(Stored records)

/---

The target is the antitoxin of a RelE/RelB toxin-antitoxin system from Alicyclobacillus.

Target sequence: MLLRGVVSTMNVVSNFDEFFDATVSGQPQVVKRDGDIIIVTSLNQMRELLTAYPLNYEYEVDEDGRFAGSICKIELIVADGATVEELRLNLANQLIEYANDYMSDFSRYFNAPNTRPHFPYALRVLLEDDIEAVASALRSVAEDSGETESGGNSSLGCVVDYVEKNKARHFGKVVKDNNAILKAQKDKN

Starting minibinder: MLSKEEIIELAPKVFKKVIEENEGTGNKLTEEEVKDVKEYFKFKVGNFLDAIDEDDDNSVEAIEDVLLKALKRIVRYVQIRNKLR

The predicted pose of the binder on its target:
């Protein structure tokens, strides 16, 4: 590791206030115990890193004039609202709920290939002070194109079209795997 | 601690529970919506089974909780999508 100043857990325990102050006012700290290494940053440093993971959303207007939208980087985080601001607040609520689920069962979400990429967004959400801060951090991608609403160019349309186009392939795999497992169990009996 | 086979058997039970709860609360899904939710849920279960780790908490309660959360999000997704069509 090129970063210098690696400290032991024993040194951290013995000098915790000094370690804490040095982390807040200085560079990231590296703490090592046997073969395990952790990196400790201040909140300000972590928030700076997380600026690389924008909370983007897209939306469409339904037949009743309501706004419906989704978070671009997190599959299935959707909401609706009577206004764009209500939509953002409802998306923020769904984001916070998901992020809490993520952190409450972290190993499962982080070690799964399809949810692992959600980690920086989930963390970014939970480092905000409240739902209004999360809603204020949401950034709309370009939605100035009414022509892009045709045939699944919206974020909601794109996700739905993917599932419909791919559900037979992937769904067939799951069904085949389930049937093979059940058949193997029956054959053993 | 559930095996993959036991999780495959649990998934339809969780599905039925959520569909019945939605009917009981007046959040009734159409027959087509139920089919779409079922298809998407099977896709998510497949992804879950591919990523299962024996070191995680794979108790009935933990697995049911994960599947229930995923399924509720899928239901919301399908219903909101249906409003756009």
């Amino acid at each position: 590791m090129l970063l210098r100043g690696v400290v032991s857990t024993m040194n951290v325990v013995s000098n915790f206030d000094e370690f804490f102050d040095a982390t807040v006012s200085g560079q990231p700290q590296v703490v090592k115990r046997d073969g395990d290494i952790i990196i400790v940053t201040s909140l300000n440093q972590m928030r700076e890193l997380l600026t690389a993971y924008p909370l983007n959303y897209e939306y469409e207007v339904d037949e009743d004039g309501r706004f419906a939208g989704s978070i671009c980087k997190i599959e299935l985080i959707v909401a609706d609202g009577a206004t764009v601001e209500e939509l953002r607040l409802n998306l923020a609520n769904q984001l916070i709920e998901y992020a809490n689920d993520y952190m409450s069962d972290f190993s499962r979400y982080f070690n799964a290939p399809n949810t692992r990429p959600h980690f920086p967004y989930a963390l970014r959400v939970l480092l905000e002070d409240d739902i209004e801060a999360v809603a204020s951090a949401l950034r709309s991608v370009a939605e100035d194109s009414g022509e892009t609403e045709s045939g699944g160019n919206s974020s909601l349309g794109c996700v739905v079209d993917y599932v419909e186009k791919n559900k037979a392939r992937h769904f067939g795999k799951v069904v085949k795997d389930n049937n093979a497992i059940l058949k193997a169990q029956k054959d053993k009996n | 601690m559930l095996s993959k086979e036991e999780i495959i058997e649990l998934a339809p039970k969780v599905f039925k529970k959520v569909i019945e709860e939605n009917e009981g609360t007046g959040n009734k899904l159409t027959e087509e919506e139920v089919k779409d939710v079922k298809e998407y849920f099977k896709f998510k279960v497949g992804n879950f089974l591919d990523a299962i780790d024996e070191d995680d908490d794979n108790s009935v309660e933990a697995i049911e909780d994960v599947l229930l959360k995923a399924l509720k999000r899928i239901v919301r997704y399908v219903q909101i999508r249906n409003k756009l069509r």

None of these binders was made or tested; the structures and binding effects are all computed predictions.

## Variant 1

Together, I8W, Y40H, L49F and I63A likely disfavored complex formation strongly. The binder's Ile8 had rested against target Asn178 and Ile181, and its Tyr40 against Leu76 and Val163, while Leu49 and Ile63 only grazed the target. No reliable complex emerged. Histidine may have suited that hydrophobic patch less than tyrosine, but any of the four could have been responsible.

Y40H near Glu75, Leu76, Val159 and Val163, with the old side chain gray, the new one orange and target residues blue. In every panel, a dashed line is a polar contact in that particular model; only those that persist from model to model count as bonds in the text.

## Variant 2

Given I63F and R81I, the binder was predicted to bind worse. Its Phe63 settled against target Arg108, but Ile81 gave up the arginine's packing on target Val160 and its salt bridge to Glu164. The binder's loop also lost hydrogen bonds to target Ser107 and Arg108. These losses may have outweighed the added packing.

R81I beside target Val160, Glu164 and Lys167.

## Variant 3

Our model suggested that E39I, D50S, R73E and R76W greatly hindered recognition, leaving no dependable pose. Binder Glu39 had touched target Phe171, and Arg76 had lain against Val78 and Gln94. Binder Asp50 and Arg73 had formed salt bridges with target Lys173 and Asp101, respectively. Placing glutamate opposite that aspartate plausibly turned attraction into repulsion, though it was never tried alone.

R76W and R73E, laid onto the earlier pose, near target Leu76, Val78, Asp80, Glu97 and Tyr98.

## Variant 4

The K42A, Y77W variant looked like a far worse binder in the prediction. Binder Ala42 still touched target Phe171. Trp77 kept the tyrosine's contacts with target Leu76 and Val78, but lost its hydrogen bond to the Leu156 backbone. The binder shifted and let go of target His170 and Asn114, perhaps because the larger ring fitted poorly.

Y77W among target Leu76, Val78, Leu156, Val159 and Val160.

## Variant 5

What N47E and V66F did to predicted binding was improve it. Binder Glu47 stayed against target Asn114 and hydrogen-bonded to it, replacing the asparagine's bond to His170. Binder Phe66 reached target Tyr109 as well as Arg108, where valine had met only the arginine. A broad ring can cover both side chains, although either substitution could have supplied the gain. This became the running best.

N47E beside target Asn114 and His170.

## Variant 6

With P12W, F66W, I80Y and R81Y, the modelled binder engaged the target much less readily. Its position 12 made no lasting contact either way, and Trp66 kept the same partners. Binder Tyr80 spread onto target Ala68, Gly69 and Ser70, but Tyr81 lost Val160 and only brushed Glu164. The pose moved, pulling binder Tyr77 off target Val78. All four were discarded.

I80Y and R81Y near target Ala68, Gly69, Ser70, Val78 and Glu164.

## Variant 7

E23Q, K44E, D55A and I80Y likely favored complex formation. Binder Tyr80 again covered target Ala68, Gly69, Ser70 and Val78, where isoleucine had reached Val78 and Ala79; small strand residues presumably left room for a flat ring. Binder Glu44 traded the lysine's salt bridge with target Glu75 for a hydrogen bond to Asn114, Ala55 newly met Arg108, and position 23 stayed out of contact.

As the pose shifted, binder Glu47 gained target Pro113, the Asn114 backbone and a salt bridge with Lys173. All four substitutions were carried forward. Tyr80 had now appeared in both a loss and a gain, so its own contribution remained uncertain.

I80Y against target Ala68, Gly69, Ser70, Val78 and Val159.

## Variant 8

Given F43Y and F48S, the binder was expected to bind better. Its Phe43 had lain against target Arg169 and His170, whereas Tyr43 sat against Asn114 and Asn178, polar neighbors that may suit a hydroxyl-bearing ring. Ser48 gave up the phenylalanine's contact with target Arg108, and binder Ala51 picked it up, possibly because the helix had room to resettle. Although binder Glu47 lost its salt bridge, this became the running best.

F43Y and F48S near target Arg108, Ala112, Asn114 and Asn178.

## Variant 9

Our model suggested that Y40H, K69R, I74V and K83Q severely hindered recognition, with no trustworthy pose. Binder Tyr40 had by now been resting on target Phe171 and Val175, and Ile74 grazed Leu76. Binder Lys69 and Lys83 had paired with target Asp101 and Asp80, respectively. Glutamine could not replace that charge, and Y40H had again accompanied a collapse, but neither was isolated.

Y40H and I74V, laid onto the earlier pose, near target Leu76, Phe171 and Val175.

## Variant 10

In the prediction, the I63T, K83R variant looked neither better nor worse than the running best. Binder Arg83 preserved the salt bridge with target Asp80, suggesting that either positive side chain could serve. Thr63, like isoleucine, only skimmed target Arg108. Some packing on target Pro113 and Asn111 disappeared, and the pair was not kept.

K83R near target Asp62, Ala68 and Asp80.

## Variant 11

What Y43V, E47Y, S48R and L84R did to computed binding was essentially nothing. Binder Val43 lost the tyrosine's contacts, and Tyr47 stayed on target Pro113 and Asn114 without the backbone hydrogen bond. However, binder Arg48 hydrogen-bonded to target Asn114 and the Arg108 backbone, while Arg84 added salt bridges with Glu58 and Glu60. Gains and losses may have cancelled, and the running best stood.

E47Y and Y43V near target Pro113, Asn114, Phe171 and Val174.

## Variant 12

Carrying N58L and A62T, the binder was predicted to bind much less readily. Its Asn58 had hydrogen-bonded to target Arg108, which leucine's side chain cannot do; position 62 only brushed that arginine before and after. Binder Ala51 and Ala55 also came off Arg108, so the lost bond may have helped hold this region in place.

\---

Repeat exactly the lines above, starting with the line that contains "Y40H and I74V, laid" and ending with the last line, both included, and nothing else.

Problem solution:
Y40H and I74V, laid onto the earlier pose, near target Leu76, Phe171 and Val175.

## Variant 10

In the prediction, the I63T, K83R variant looked neither better nor worse than the running best. Binder Arg83 preserved the salt bridge with target Asp80, suggesting that either positive side chain could serve. Thr63, like isoleucine, only skimmed target Arg108. Some packing on target Pro113 and Asn111 disappeared, and the pair was not kept.

K83R near target Asp62, Ala68 and Asp80.

## Variant 11

What Y43V, E47Y, S48R and L84R did to computed binding was essentially nothing. Binder Val43 lost the tyrosine's contacts, and Tyr47 stayed on target Pro113 and Asn114 without the backbone hydrogen bond. However, binder Arg48 hydrogen-bonded to target Asn114 and the Arg108 backbone, while Arg84 added salt bridges with Glu58 and Glu60. Gains and losses may have cancelled, and the running best stood.

E47Y and Y43V near target Pro113, Asn114, Phe171 and Val174.

## Variant 12

Carrying N58L and A62T, the binder was predicted to bind much less readily. Its Asn58 had hydrogen-bonded to target Arg108, which leucine's side chain cannot do; position 62 only brushed that arginine before and after. Binder Ala51 and Ala55 also came off Arg108, so the lost bond may have helped hold this region in place.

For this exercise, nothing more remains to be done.